*TASK OBJECTIVE*. Below are the records; print exactly the lines from the one with "Binder Phe13, in" through the last, both included, and leave the pictures out.

*GIVEN DATA*.
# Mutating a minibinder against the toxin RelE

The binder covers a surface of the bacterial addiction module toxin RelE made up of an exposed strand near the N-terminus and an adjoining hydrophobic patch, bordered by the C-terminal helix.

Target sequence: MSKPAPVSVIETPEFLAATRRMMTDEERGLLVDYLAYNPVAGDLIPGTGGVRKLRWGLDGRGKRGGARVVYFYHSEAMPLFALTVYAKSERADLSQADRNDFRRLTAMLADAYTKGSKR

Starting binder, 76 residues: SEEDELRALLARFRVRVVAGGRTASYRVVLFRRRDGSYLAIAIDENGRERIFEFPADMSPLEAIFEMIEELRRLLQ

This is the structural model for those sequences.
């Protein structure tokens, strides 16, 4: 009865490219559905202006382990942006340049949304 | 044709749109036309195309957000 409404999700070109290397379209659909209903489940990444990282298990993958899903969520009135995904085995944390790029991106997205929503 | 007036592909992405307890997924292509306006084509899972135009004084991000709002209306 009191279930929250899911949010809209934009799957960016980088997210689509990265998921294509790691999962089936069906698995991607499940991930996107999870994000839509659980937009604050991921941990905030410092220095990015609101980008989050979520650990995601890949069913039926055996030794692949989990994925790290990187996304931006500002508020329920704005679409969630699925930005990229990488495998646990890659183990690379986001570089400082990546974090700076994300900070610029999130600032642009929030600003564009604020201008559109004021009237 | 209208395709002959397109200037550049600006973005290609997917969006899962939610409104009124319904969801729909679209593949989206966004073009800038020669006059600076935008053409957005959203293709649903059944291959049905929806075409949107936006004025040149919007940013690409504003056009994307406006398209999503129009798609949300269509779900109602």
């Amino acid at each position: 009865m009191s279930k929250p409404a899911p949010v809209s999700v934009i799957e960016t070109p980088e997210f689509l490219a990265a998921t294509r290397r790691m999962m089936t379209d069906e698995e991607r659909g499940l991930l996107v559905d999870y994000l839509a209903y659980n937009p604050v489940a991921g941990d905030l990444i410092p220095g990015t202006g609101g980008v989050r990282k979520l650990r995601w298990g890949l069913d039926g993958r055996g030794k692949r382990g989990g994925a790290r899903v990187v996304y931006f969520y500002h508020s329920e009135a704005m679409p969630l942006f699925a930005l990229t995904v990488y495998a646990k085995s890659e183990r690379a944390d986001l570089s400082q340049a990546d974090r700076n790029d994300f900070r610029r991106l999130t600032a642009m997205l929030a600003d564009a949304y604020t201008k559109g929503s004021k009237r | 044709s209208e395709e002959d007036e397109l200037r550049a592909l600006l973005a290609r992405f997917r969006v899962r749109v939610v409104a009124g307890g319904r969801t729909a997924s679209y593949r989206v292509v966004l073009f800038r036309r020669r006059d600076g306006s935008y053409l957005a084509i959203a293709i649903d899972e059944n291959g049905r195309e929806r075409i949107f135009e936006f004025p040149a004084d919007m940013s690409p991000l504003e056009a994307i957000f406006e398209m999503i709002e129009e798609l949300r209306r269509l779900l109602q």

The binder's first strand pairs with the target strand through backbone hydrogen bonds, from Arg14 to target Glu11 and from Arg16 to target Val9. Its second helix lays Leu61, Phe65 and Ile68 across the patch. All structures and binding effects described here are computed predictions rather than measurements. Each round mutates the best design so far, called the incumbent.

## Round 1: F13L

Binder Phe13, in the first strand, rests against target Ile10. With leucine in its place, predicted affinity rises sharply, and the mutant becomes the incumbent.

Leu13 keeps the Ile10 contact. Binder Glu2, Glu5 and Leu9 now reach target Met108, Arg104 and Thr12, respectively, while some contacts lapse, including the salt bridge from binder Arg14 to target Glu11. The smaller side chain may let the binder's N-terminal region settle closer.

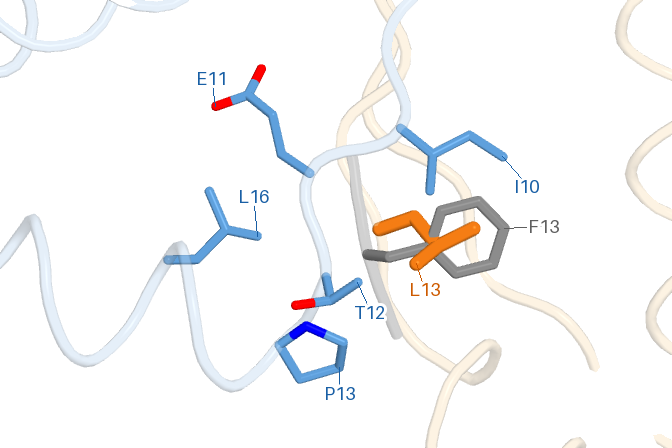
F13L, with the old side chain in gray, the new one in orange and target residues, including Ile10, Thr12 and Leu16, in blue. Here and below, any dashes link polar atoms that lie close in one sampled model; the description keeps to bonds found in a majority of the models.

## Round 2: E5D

*REPLY TO THE TASK*.
Binder Phe13, in the first strand, rests against target Ile10. With leucine in its place, predicted affinity rises sharply, and the mutant becomes the incumbent.

Leu13 keeps the Ile10 contact. Binder Glu2, Glu5 and Leu9 now reach target Met108, Arg104 and Thr12, respectively, while some contacts lapse, including the salt bridge from binder Arg14 to target Glu11. The smaller side chain may let the binder's N-terminal region settle closer.

F13L, with the old side chain in gray, the new one in orange and target residues, including Ile10, Thr12 and Leu16, in blue. Here and below, any dashes link polar atoms that lie close in one sampled model; the description keeps to bonds found in a majority of the models.

## Round 2: E5D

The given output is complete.